-- Records to process follows --

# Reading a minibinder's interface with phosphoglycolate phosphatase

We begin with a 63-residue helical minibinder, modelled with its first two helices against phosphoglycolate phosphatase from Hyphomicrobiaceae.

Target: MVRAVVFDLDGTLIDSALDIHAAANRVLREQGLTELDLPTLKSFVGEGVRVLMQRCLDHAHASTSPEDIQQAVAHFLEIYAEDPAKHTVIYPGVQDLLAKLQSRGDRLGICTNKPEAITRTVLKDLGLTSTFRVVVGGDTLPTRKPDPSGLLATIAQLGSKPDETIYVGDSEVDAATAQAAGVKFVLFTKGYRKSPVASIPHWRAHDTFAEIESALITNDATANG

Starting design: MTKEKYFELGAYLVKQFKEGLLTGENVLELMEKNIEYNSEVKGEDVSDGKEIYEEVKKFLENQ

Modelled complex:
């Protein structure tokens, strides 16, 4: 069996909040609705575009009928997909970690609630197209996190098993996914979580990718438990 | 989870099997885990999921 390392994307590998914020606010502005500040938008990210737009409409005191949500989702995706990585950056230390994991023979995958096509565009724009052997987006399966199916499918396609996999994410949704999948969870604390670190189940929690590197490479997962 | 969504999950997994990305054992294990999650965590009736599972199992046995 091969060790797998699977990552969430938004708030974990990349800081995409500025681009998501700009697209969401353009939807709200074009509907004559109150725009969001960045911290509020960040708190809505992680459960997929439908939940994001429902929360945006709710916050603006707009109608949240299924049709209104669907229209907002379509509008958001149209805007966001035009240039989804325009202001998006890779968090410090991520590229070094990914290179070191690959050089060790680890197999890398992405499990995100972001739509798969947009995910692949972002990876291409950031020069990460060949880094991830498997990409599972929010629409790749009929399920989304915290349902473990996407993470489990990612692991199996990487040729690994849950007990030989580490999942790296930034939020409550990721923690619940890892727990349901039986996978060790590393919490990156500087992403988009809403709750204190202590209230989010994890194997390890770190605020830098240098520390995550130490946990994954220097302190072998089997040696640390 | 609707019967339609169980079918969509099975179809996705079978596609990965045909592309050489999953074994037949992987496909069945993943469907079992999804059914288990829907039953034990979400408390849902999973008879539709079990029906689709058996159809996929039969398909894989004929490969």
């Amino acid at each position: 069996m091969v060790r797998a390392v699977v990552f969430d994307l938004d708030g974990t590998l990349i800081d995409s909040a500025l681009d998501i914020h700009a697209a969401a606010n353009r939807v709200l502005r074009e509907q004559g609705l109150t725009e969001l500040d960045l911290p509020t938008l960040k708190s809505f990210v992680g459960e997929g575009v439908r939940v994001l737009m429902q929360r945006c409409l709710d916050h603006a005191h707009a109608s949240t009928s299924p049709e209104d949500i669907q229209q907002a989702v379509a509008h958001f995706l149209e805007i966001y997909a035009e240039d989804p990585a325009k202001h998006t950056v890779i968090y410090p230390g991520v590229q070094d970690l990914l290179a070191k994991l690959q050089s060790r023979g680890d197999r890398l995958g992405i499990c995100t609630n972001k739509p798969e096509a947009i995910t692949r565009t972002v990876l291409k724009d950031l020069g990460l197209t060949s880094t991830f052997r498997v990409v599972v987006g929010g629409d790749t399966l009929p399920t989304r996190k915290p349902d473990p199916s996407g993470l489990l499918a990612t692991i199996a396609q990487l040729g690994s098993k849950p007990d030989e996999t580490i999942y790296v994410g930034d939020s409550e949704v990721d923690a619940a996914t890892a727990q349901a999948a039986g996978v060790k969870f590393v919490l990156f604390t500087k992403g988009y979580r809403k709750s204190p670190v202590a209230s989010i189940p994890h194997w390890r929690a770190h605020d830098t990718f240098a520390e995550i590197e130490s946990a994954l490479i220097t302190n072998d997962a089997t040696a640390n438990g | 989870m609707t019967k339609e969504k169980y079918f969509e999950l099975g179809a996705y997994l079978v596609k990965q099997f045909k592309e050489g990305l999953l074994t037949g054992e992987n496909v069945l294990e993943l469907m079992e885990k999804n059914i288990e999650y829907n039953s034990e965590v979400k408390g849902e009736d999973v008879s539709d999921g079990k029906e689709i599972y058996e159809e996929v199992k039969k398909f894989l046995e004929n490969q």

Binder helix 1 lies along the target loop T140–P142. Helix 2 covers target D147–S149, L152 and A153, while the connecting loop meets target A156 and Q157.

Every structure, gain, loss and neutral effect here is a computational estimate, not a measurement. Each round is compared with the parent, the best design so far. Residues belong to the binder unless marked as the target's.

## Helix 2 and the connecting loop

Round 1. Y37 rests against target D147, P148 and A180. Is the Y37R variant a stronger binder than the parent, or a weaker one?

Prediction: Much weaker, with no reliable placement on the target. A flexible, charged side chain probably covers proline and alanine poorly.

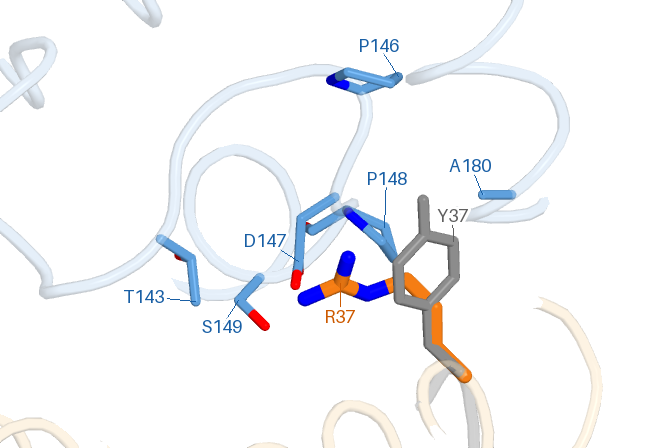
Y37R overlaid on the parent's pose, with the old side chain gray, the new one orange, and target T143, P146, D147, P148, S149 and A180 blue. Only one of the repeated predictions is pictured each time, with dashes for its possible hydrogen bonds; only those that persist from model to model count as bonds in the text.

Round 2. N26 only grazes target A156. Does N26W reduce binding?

-- Records to process concluded --

Going over every line of the entries, tally those containing the string "phosphoglycolate" and report only the figure.

* Answer to the problem: 2